According to oral tradition, Mulliner lived with his wife (whose name is not known) on her property along the Mullica River in present day Sweetwater before he had to flee as an outlaw, but there are no known historical records to confirm this tradition. If it is true, then perhaps he would have sometimes traveled under the cover of darkness to visit her when he was nearby.
Tradition: He would frequent the tavern at Quaker Bridge.

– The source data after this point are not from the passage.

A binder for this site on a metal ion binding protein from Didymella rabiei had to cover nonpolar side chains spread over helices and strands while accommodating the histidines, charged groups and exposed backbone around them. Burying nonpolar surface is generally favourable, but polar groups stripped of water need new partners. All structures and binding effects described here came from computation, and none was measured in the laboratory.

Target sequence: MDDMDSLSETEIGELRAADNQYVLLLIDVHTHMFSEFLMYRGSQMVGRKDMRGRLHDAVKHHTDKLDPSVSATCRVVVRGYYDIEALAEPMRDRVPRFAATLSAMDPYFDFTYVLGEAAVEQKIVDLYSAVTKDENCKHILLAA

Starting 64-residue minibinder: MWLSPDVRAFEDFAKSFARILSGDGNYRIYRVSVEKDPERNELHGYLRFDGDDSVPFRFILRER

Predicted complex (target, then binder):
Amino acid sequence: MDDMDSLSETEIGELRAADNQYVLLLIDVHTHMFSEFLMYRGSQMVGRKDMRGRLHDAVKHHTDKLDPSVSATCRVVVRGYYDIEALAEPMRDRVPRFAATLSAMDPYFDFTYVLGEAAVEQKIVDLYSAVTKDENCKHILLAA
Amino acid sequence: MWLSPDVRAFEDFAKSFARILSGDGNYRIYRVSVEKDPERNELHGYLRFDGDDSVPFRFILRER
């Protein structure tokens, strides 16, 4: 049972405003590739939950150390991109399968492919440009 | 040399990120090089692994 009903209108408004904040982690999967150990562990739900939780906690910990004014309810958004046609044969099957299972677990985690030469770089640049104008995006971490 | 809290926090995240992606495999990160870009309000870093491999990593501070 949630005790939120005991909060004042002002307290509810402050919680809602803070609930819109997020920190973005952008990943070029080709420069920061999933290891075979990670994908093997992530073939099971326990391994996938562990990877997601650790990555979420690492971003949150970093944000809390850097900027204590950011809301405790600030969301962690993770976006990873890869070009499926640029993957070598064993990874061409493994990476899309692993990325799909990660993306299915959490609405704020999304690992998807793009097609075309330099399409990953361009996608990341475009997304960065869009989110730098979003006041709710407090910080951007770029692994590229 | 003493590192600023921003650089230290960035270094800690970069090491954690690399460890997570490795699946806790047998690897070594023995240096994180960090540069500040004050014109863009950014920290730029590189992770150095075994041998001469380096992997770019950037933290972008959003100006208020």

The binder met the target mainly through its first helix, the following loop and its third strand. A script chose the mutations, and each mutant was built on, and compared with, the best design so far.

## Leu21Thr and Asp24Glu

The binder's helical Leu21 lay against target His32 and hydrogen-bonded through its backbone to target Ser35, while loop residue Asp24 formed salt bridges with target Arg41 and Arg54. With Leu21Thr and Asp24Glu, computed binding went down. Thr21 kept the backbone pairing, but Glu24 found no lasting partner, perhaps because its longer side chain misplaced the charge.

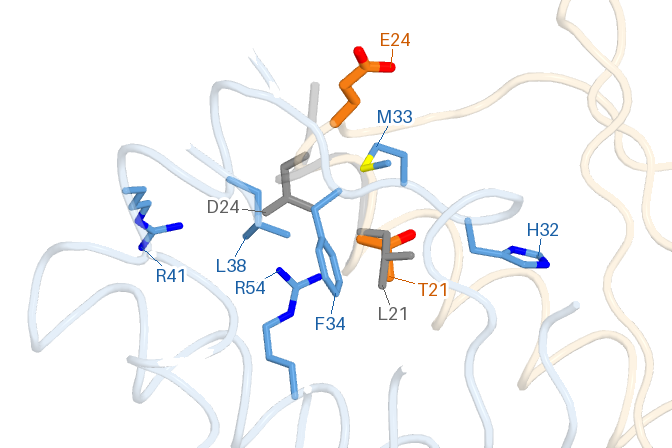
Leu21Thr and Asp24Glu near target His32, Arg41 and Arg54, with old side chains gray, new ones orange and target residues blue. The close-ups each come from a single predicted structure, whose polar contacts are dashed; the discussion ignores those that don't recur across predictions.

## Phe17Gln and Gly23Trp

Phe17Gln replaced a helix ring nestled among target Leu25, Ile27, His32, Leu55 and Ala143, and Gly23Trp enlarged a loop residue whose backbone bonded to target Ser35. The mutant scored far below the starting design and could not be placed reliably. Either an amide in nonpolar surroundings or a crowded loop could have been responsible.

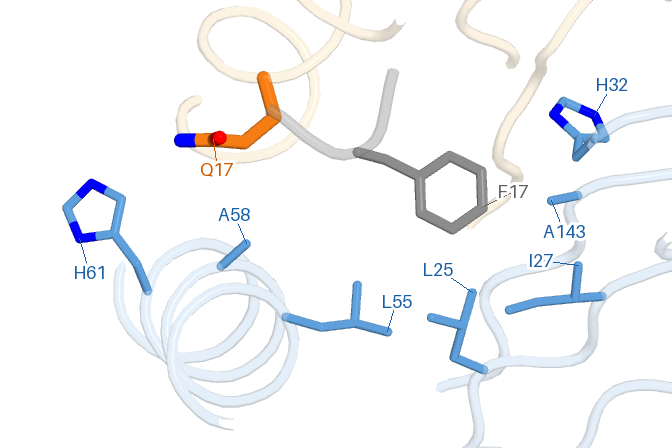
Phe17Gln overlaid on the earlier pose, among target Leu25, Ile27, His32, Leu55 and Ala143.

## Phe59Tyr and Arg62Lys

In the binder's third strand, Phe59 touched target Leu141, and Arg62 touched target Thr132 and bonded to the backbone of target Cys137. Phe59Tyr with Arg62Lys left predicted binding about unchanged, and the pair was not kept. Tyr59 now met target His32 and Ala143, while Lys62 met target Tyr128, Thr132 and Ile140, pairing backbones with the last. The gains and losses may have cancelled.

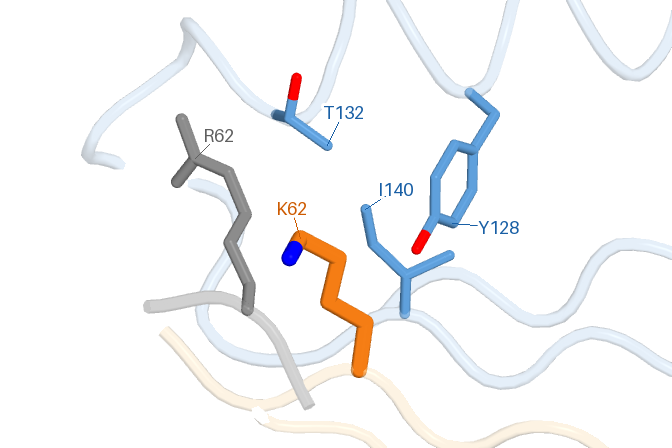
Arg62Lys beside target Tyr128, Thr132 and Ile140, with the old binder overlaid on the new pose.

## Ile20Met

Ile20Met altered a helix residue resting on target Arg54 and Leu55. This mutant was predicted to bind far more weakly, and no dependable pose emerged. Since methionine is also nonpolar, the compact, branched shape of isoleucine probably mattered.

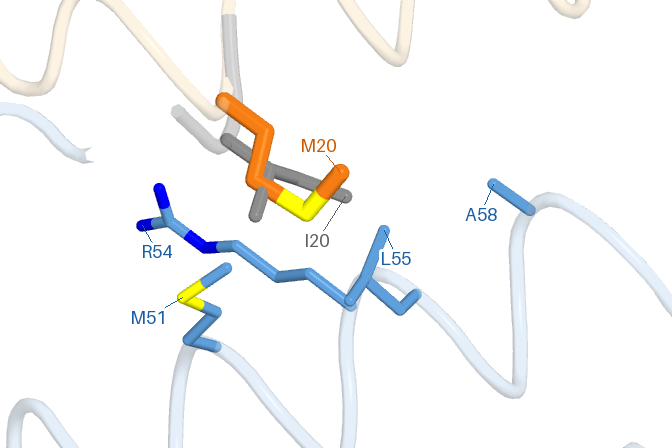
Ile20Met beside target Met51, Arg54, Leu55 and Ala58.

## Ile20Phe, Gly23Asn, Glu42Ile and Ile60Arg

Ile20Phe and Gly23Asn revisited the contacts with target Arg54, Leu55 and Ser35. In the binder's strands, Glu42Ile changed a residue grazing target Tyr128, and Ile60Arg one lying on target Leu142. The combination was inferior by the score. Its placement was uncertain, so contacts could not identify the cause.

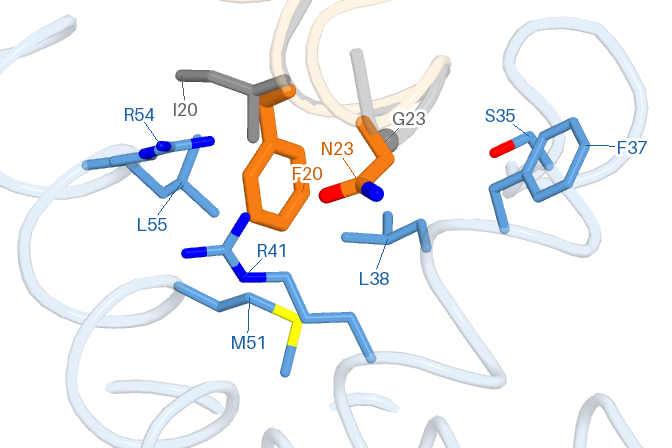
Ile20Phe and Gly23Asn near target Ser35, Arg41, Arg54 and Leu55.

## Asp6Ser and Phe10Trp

It is said that Mulliner had a penchant for drinking, singing and dancing and that he and his men would frequent the taverns throughout the Pines. Allegedly, Mulliner had a habit of taking the hand of the prettiest woman in the building and dancing with her. Her significant other, if present, would scarcely protest out of fear of Mulliner and his gang, who apparently were reputed to be prone to violence. It is often suggested that one such tavern visited by Mulliner was the Quaker Bridge Hotel (or Thompson’s Tavern), but this cannot be true. It wasn’t until 1809, nearly 30 years after Mulliner’s death, that the first application for the tavern license was submitted. However, his reputation as being violent is not without historical support. In November 1780, he was called to trial for his actions on September 30th of the same year when “Joseph Mulliner, mariner, did beat and ill-treat” a man named John Wood. 

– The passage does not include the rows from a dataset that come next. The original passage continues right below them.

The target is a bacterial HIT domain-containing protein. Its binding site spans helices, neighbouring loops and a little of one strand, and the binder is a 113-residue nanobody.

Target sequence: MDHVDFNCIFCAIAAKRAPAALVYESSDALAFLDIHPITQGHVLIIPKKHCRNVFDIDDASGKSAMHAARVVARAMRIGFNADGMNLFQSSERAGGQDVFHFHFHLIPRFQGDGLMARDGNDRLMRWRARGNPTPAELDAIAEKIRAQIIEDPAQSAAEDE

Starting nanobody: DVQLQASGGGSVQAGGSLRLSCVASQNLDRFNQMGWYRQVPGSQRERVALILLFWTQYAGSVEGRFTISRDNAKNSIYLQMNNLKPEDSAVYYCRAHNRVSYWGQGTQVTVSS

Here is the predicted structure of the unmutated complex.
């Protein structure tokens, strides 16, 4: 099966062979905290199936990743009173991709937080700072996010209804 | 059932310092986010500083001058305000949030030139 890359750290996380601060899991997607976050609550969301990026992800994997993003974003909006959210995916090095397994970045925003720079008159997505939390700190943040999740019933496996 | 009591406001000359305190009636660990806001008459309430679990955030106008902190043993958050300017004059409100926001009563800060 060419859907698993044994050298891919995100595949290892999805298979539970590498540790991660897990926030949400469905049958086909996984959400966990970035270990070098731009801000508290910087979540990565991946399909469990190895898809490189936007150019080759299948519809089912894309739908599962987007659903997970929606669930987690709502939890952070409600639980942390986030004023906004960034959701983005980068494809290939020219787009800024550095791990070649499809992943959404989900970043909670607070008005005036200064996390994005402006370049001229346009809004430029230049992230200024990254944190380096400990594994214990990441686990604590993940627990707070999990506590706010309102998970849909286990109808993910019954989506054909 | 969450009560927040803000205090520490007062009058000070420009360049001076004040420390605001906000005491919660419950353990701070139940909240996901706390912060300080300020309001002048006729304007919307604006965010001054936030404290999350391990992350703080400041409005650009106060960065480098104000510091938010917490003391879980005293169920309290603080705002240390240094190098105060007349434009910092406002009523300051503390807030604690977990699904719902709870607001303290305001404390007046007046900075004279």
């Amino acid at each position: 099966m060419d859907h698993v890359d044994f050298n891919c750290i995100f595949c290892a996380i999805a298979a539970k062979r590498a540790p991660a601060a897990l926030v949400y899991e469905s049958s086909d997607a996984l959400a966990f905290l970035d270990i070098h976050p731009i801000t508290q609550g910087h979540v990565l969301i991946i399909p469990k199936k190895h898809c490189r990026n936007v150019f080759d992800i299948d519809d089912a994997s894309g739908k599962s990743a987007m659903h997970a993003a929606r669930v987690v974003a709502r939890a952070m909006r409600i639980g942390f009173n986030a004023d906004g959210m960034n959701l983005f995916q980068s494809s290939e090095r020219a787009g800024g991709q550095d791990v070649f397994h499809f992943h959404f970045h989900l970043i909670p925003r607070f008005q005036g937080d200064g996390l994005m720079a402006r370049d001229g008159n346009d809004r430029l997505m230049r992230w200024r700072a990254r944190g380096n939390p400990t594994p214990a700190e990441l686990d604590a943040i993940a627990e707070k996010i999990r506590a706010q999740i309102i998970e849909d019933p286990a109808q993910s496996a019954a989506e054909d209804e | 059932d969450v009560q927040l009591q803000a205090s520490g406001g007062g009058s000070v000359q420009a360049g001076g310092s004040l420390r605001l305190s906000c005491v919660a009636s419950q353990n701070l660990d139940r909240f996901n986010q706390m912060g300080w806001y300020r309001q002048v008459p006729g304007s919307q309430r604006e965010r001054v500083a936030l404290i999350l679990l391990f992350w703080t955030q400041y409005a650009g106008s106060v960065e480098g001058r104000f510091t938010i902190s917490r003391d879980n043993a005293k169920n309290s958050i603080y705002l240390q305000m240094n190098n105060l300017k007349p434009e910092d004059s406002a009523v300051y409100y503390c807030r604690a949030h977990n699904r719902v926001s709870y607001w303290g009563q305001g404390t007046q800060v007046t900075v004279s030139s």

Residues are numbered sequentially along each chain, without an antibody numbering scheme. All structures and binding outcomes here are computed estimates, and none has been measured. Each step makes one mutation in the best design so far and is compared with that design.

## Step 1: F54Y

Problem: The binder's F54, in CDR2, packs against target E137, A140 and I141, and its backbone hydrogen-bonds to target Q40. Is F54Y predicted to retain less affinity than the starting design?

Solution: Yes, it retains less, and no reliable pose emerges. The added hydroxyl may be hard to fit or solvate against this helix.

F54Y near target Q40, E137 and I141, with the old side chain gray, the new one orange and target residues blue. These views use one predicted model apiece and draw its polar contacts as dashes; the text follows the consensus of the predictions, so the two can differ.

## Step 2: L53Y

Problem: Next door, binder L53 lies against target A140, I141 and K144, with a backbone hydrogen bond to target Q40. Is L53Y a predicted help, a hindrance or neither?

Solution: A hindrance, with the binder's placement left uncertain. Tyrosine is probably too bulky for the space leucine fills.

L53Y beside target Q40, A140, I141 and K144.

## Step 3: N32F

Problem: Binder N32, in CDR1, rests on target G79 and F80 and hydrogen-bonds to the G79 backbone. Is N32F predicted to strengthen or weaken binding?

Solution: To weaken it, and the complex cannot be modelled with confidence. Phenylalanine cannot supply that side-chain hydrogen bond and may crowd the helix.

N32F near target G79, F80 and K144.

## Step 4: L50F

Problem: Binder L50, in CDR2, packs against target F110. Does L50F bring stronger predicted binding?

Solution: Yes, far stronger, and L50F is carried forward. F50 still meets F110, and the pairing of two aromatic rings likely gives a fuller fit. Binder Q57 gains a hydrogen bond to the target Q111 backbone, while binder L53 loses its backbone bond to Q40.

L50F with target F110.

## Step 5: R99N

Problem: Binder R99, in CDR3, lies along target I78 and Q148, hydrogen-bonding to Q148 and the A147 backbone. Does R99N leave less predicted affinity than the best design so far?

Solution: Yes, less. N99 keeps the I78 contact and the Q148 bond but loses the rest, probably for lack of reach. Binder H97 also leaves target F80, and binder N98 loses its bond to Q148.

Tradition: He was arrested at the Indian Cabin Mill Inn in Nesco.
There is a blue sign in front of an old house along Route 542 in Nesco that reads: “Indian Cabin Mill Inn. Joe Mulliner noted refugee-Tory-outlaw captured here in 1781. Renamed Union Hotel in 1861.” The sign is incorrect on two levels. Mulliner was probably arrested either in Monmouth County or off the coast of Monmouth County, as indicated by Sir Henry Clinton, who reported that Mulliner was first taken to Freehold and then later transferred to Burlington County. The Scots Magazine (which happens to be the oldest magazine in the world still in publication) echoed Clinton’s report: “Joseph Mullener, an associated Loyalist, and captain of a whale boat privateer, was taken by the rebels in 1781, carried to Freehold, removed to Burlington, tried and executed, not withstanding he produced his commission as Captain of the said privateer at his trial.” 

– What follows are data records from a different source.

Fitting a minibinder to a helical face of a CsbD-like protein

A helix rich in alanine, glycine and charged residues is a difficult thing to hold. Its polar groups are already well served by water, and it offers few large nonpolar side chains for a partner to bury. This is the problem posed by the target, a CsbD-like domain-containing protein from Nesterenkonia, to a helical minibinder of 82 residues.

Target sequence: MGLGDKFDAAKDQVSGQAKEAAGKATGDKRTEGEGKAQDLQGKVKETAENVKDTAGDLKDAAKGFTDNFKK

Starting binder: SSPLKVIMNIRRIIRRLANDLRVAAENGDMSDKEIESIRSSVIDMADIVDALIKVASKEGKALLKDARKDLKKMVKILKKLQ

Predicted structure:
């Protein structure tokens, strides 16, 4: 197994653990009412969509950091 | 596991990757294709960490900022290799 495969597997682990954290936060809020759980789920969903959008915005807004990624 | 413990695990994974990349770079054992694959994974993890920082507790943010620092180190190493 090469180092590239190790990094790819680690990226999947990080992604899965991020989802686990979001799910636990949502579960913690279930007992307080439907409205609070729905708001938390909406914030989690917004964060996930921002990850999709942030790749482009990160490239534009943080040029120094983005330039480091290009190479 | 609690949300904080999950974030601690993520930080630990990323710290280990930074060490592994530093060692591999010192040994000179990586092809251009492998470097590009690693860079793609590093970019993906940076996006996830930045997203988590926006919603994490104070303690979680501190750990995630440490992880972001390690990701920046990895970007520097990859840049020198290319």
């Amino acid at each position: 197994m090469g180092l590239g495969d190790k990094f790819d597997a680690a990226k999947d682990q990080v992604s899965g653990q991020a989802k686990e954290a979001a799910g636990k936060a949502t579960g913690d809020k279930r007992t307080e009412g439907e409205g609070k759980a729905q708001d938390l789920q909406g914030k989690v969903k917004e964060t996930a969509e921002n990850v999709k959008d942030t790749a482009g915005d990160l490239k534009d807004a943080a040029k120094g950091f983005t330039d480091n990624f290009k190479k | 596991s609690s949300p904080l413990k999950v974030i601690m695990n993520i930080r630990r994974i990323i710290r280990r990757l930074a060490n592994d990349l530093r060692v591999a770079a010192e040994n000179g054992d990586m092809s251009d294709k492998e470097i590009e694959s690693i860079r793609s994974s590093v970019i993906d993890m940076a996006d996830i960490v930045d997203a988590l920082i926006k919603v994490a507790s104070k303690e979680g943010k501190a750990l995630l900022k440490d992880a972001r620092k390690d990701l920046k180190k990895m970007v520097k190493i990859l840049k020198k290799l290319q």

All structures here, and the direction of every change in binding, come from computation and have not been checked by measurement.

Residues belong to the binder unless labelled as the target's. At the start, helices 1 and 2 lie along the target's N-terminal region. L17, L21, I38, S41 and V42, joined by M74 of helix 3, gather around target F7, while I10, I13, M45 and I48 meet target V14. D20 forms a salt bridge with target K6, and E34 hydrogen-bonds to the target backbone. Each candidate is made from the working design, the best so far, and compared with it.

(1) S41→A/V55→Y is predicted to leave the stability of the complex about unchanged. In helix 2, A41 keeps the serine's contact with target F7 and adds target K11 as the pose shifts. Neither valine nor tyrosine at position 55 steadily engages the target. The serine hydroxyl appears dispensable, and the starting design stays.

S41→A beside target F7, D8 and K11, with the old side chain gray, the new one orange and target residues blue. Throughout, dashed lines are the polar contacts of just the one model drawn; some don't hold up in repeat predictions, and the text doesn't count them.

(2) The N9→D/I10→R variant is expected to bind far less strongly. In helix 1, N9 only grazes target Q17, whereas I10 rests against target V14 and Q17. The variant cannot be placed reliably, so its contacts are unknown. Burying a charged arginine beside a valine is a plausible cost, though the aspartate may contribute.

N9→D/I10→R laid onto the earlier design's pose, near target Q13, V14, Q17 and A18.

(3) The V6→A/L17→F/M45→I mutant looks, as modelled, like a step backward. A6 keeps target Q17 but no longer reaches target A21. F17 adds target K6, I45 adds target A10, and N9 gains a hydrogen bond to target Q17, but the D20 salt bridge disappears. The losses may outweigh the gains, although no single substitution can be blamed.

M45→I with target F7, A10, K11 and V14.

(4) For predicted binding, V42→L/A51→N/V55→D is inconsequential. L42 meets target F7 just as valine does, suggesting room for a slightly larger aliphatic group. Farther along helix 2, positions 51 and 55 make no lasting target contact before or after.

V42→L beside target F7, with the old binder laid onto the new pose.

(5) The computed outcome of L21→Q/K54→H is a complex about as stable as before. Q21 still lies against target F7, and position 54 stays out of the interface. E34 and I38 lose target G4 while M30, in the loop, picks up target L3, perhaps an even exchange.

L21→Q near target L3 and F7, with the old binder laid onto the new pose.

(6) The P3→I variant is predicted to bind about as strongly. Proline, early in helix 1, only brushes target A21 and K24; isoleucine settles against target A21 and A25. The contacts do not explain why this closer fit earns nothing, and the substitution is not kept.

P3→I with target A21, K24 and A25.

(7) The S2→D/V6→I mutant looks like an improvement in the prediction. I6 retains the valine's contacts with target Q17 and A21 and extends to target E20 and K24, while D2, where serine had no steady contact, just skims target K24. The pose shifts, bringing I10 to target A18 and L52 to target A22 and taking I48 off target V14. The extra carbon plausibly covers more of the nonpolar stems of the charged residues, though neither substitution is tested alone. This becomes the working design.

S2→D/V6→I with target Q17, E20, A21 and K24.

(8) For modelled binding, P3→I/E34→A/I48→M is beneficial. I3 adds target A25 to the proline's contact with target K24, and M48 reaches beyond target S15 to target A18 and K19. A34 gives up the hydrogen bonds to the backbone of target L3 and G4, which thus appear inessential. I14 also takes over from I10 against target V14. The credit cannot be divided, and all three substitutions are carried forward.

The second problem with the sign is the fact that Indian Cabin Mill Inn was not located at Nesco, but rather just off Indian Cabin Road near what is now known as Egg Harbor City Lake. The tavern was so named due to its proximity to a saw mill that once operated at the foot of the lake known as Indian Cabin Mill. The earliest owner of the mill that the author is aware of was Timothy Shaler, whose wife and children are buried in marked graves nearby. It is not known when the mill was first given this name, but it was previously known as Shaler’s Upper Mill. The mill was probably constructed shortly after Shaler, who himself was a prominent patriotic privateer, purchased many acres of land between Pine Creek (a.k.a Newton Creek) and Landing Creek in 1774. 
Tradition: He was hung along the Mullica River.
Tradition holds that Mulliner was hung from a tree at a place called “High Bank” on the south side of the Mullica River, but the historical record shows that he was hung at Gallows Hill in Burlington City, where Laurel Hill Cemetery is presently located. As a rule, those sentenced to death by the Burlington Court met their fate at Gallows Hill, and there is no reason to think that Mulliner would have been an exception. His sentencing resulted in some controversy with General Clinton decrying Mulliner’s hanging as unlawful. Clinton noted that because Mulliner was commissioned by the British government he should have been tried as a prisoner of war. Instead, he was treated as a prisoner of the state and was charged with felony and high treason. Mulliner pleaded not guilty and allegedly presented proof of his commission, but to no avail. The judge sentenced him to death after citing the fact that he owned no property, which must have made him expendable in the eyes of the court.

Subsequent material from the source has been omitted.